In this form, you don't need to worry about what type of discontinuity you have to deal with.
Or better Assume by contradiction that each $f_n$ is continuous at $0$. Prove that $f$ is continuous at $0$.
Added For the same type:
$$f_n= \left\{ 
\begin{array}{lc}
\frac{1}{n} &\mbox{ if } x >0 \\
0 & \mbox{ if }  x<0 \\
1 & \mbox{ if } x=0
\end{array}
\right.$$
converges uniformly to
$$f_n= \left\{ 
\begin{array}{lc}
0 & \mbox{ if }  x \neq 0 \\
1 & \mbox{ if } x=0
\end{array}
\right.$$
Note that $f$ has removable discontinuity while all $f_n$ have jump.
Added 2: Try proving instead the following: If $f_n \to f$ uniformly, and 
$$\lim_{x \to x_0^+} f_n(x)=l_n$$
exists for all $n$, then $\lim_{x \to x_0^+} f(x)$ exists.

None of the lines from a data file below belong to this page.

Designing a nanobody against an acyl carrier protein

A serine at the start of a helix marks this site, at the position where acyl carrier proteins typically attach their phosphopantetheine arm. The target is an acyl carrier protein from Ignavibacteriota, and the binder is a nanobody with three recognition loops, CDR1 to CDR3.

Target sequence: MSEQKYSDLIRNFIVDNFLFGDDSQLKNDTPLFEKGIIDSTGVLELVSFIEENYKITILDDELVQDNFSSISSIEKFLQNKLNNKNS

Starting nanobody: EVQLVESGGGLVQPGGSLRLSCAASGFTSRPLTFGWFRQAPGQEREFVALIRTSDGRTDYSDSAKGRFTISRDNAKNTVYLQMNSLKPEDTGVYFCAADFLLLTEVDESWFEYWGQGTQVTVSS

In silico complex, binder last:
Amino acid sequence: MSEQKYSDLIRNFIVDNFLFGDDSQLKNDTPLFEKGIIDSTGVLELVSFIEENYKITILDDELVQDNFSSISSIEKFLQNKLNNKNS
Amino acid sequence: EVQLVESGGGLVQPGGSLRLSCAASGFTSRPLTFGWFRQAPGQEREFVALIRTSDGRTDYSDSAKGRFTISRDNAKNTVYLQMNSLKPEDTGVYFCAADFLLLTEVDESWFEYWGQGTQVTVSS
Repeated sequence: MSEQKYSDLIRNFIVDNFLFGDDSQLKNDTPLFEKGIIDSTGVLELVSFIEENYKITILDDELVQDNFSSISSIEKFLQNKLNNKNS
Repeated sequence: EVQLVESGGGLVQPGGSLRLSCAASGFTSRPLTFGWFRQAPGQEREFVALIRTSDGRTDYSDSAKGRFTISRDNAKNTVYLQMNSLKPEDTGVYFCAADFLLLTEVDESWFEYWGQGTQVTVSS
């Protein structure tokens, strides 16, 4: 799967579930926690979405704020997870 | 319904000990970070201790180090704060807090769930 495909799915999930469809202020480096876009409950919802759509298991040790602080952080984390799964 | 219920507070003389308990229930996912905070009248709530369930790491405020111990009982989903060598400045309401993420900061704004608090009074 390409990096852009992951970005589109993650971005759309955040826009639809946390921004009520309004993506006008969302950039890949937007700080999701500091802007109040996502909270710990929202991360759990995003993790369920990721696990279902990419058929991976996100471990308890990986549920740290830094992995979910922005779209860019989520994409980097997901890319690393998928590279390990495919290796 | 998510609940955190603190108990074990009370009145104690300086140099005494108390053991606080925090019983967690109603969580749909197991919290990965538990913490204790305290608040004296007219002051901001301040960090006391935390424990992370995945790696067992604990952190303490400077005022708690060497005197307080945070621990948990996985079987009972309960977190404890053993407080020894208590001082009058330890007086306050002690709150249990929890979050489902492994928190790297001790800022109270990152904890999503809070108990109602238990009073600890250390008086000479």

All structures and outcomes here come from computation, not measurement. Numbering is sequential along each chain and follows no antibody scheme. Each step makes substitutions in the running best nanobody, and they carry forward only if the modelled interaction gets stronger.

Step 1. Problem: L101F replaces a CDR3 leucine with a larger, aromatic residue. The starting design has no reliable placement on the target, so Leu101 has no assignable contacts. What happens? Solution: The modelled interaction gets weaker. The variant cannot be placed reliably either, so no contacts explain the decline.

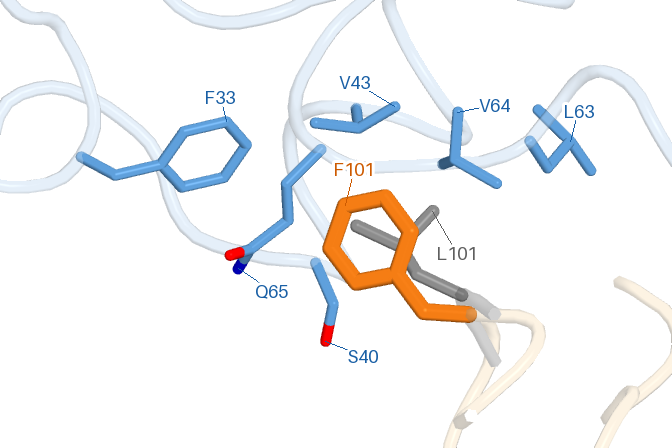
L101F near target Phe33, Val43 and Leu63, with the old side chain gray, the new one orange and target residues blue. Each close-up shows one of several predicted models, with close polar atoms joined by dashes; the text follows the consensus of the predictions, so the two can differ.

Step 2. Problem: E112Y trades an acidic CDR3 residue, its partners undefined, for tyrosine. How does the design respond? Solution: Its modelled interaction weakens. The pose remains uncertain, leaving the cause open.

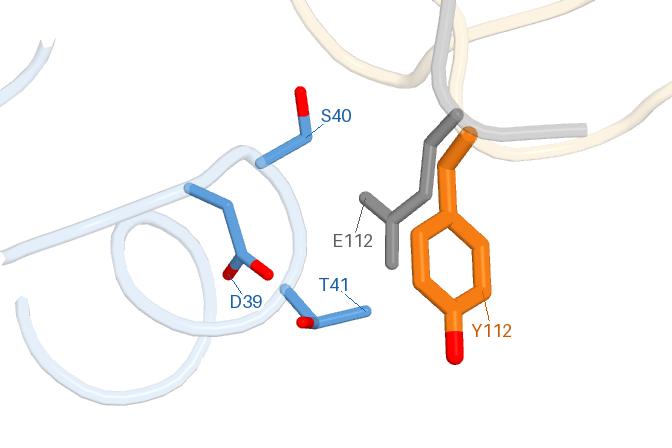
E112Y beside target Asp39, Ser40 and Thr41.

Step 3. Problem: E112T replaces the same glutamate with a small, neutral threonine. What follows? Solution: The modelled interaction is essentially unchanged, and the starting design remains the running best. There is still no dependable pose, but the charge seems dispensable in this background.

To do this, show that $l_n$ is Cauchy, deduce that converges to some $l$ and show that $\lim_{x \to x_0^+} f(x)=l$.
Then, do the same for the left limit.
A: $f$ is continuous at $x_{0}$ if and only if for any sequence $(x_{n})$ such that $x_{n}\rightarrow x_{0}$, it follows that $f(x_{n})\rightarrow f(x_{0})$
Say now $f$ is discontinuous at $x_{0}$, by passing to a subsequence, there is some $\epsilon>0$ such that $|f(x_{n})-f(x_{0})|\geq\epsilon$ for $n\geq N$ for a sequence $(x_{n})$ such that $x_{n}\rightarrow x_{0}$. Then choose an $N$ such that $|f_{N}(x)-f(x)|<(1/3)\epsilon$ for all $x$. We see that
\begin{align*}
|f_{N}(x_{n})-f_{N}(x_{0})|\geq|f(x_{n})-f(x_{0})|-|f_{N}(x_{n})-f(x_{n})|-|f_{N}(x_{0})-f(x_{0})|>(1/3)\epsilon
\end{align*}
for all such $n\geq N$, so $f_{N}(x_{n})$ does not converge to $f_{N}(x_{0})$, $f_{N}$ is discontinuous at $x_{0}$.